==== Material for the task ====

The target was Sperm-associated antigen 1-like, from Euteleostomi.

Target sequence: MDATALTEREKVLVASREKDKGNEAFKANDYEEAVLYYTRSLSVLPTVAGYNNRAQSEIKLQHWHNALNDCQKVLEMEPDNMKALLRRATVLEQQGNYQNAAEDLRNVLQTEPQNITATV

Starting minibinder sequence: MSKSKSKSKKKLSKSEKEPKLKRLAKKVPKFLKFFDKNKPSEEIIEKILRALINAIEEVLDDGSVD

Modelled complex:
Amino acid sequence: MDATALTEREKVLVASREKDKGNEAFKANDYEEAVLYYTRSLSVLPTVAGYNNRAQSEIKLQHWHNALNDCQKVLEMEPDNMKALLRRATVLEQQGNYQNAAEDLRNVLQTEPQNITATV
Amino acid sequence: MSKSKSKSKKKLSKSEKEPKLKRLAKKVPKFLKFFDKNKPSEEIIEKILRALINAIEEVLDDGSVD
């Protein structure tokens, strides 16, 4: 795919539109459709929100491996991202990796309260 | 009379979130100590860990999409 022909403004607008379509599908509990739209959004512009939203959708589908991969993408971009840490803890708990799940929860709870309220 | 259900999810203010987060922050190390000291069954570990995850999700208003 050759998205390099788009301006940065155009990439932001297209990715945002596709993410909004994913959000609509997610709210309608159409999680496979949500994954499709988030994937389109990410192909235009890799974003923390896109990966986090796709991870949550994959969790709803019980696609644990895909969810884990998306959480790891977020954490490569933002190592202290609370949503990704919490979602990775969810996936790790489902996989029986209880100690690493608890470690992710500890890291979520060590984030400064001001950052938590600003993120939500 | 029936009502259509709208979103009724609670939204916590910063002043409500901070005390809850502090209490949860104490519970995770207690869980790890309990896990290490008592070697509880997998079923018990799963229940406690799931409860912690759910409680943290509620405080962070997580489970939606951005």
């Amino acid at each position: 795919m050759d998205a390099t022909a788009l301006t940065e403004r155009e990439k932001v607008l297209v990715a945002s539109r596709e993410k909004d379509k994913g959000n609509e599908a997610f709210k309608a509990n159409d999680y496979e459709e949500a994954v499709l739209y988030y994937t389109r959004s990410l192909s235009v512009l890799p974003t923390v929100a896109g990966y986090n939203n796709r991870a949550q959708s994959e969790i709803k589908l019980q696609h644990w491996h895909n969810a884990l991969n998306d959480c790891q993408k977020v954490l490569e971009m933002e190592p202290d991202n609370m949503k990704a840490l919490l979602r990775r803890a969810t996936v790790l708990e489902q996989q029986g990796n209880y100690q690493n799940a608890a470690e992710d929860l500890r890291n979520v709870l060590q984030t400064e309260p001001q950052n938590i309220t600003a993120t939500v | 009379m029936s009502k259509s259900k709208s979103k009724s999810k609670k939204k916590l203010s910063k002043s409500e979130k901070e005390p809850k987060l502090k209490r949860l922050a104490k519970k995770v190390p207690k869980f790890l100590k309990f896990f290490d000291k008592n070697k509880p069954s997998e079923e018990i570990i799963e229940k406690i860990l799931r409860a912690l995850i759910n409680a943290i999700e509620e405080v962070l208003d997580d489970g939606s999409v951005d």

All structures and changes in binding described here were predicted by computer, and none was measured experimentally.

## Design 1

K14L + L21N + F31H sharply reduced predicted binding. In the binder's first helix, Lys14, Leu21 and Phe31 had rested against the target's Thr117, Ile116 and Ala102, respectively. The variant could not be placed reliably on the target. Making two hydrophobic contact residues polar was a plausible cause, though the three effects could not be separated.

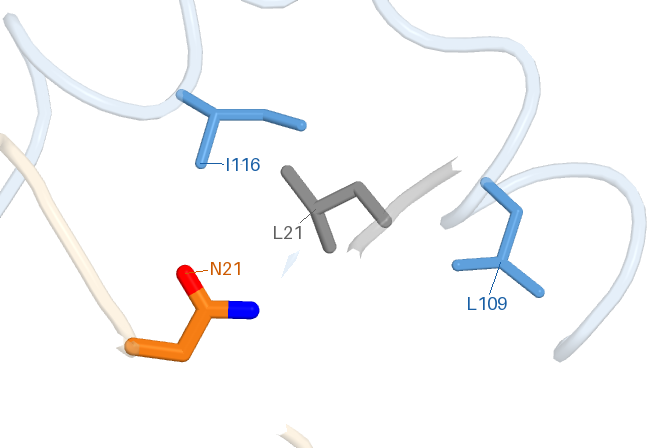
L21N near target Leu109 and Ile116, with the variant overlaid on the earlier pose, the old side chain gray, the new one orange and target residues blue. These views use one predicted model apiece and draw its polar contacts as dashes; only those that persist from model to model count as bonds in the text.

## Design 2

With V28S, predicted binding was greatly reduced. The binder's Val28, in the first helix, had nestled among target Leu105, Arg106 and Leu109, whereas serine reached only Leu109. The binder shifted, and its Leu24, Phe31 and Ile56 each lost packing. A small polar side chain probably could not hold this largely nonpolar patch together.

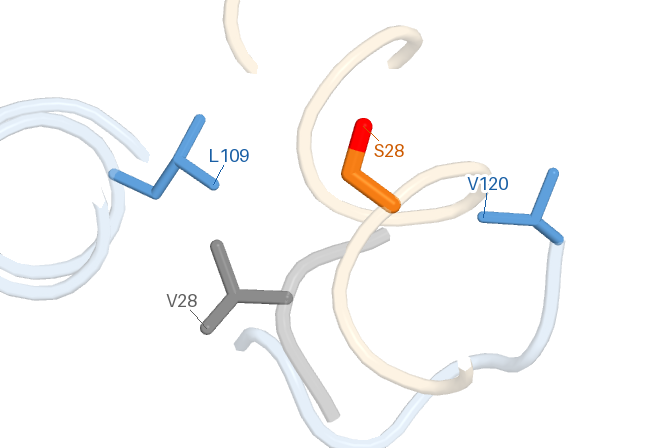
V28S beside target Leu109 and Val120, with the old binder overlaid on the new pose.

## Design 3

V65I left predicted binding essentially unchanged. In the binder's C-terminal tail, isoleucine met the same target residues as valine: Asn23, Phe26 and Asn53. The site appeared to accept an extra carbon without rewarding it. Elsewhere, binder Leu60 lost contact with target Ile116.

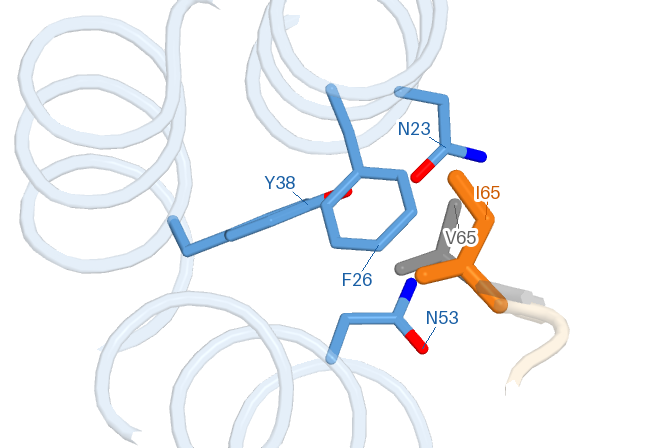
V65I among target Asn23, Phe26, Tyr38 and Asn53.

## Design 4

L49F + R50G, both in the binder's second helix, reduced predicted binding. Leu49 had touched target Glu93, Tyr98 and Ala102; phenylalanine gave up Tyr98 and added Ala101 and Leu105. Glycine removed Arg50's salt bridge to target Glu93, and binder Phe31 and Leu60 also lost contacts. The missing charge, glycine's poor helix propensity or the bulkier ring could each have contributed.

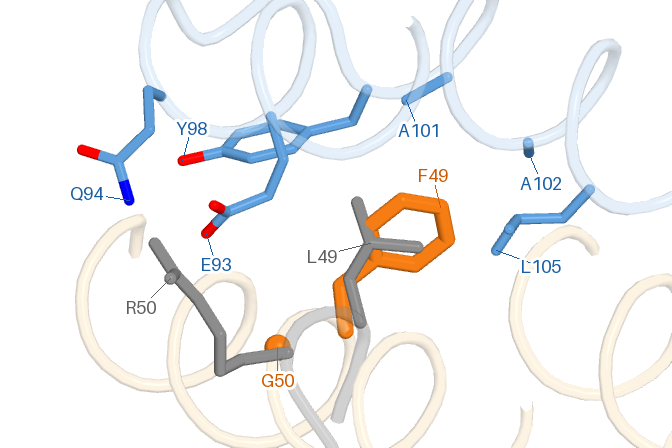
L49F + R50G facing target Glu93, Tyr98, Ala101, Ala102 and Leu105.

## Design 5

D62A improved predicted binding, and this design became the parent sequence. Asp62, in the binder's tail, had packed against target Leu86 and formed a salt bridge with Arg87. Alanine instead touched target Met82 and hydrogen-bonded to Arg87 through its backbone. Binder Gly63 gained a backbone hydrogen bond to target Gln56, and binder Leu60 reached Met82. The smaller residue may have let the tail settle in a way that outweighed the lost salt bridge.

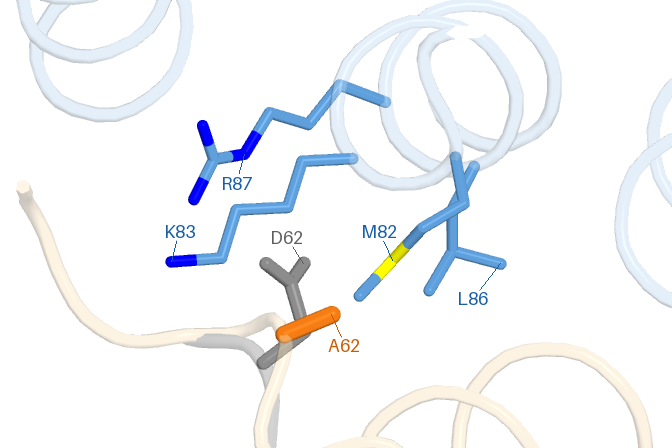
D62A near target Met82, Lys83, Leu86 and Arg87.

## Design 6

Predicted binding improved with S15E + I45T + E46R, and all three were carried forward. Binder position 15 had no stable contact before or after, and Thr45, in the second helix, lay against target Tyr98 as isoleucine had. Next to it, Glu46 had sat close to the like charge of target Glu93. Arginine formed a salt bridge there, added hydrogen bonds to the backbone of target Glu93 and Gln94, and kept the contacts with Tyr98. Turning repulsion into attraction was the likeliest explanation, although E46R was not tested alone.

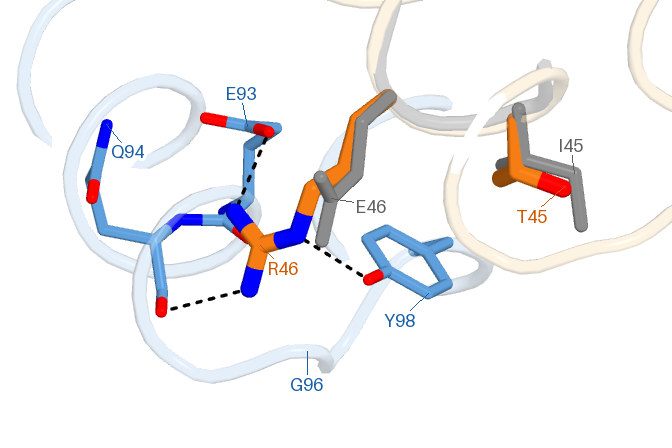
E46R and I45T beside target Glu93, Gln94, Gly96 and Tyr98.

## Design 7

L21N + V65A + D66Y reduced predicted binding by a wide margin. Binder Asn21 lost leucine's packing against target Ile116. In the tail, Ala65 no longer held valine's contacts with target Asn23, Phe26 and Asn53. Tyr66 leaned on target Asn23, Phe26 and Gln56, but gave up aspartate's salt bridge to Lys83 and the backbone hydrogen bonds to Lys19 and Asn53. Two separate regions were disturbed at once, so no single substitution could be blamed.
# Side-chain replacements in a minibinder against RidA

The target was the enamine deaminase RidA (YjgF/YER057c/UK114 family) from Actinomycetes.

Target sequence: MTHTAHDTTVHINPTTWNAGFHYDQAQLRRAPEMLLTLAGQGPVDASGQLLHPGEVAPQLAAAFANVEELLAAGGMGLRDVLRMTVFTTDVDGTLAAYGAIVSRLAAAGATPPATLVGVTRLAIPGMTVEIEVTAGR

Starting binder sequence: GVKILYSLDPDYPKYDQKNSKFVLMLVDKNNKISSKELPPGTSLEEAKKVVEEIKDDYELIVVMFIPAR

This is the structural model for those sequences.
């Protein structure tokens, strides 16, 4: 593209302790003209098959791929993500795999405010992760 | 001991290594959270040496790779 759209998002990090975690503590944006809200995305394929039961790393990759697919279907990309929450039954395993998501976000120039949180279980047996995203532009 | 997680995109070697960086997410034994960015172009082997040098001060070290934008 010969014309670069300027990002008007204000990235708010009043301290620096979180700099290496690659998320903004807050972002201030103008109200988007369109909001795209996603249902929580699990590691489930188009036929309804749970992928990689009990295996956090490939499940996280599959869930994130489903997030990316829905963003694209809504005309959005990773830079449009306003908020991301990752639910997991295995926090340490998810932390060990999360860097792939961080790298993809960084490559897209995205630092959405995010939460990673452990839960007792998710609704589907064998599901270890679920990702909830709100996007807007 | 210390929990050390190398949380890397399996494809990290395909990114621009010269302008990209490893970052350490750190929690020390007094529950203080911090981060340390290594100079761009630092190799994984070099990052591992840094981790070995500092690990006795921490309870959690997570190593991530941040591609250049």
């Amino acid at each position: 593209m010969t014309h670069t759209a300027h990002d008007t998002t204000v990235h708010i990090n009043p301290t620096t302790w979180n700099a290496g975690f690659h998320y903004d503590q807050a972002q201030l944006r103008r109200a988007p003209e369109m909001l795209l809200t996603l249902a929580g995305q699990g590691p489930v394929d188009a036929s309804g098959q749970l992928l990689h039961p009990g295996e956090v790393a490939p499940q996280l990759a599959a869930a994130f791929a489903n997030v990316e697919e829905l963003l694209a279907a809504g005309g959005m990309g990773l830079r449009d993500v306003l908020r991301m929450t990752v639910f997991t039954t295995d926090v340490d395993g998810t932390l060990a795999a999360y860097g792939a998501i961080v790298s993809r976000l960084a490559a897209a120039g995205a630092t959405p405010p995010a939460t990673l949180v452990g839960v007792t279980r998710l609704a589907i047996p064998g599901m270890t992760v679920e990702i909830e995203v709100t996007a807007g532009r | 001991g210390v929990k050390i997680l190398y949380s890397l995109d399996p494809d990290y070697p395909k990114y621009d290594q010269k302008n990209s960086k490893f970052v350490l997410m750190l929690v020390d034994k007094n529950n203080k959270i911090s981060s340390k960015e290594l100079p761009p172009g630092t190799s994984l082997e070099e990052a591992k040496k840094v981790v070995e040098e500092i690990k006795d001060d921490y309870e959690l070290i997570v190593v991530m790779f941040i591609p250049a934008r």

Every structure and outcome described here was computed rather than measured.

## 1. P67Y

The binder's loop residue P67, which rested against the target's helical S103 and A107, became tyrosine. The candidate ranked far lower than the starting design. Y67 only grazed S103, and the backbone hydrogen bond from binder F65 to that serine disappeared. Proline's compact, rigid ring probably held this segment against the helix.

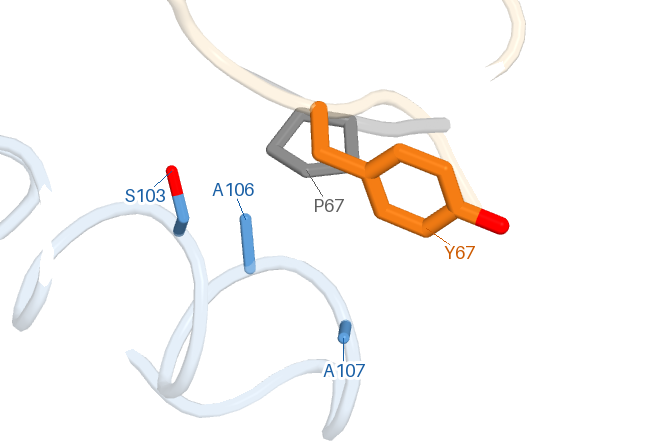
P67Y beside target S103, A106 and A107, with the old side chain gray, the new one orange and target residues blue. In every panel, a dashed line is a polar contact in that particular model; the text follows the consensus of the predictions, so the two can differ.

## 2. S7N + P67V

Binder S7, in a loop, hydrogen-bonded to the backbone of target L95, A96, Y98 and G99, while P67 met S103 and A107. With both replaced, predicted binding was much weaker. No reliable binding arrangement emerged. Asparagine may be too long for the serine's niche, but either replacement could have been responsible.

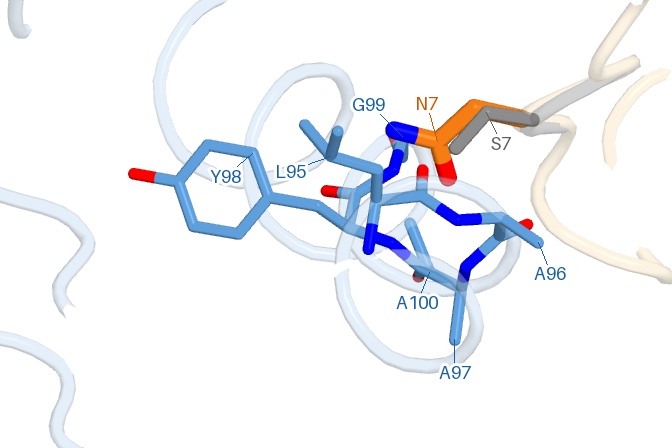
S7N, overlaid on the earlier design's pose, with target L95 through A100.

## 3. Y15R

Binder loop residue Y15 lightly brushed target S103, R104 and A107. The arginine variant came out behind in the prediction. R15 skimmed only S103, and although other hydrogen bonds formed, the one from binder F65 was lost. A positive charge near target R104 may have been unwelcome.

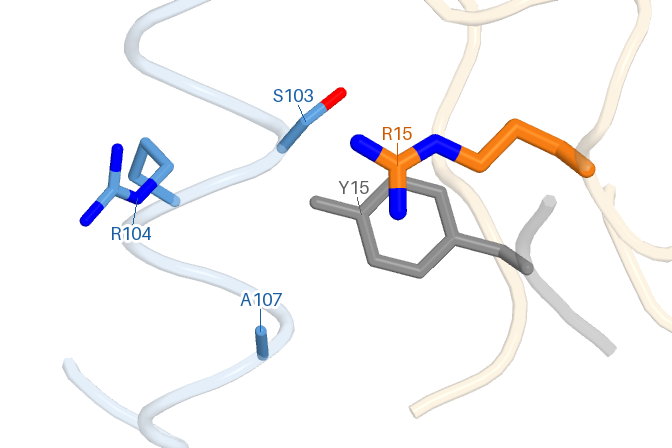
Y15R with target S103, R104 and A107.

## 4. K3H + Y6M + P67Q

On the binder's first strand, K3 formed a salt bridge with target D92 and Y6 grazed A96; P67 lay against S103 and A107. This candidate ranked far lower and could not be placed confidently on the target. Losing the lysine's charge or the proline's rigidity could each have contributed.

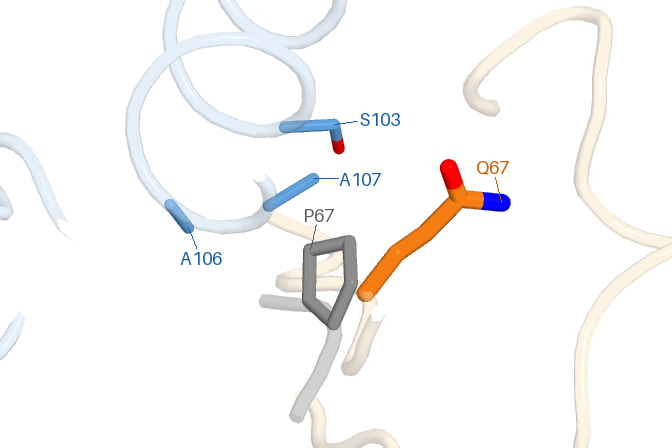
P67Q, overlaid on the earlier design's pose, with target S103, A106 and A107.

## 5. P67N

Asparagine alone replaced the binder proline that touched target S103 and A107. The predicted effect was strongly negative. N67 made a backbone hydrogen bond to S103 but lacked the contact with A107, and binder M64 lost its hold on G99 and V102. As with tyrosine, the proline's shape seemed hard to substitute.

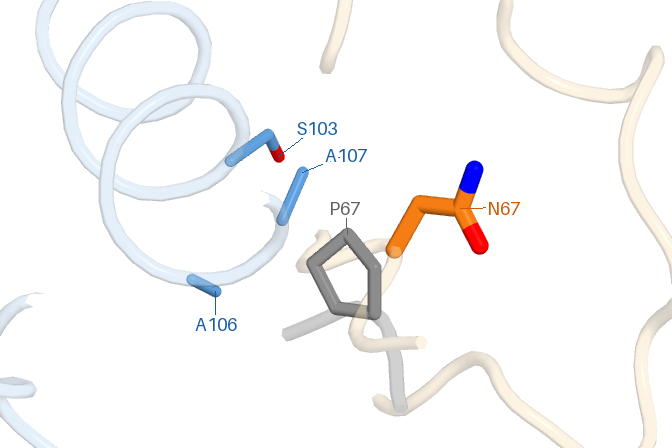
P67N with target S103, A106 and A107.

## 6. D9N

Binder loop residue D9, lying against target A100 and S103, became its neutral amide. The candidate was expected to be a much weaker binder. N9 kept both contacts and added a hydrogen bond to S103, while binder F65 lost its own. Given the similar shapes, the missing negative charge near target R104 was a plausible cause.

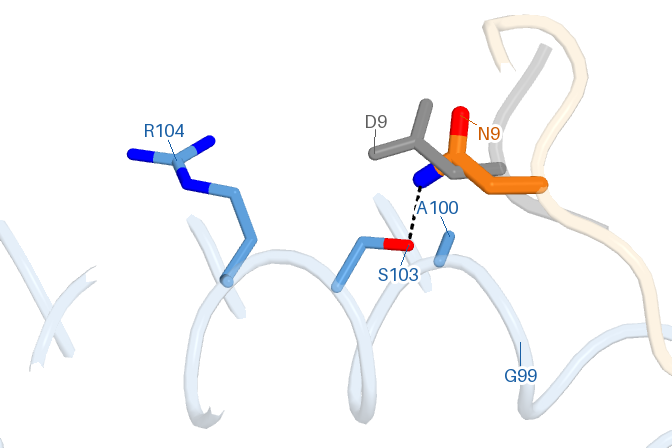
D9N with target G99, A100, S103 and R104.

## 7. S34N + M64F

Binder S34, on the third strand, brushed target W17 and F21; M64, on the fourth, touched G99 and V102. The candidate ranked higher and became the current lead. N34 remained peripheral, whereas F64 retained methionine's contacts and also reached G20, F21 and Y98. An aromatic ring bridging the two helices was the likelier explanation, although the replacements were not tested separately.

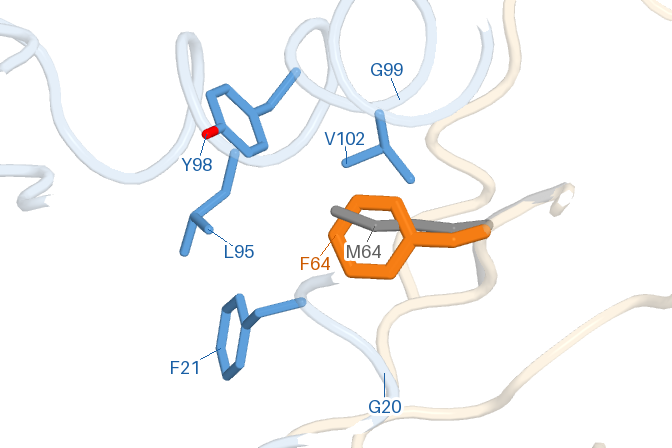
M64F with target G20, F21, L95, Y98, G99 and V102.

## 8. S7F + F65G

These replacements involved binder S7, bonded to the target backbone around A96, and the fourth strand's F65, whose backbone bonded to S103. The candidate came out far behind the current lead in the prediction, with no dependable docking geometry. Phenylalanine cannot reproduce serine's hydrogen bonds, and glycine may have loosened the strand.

====

* [Requirement] An exact copy of the lines above from the one with "V65I left predicted" up to and including the one with "## Design 4" is required; reproduce only those lines, omitting all pictures.

* [Output for this task]
V65I left predicted binding essentially unchanged. In the binder's C-terminal tail, isoleucine met the same target residues as valine: Asn23, Phe26 and Asn53. The site appeared to accept an extra carbon without rewarding it. Elsewhere, binder Leu60 lost contact with target Ile116.

V65I among target Asn23, Phe26, Tyr38 and Asn53.

## Design 4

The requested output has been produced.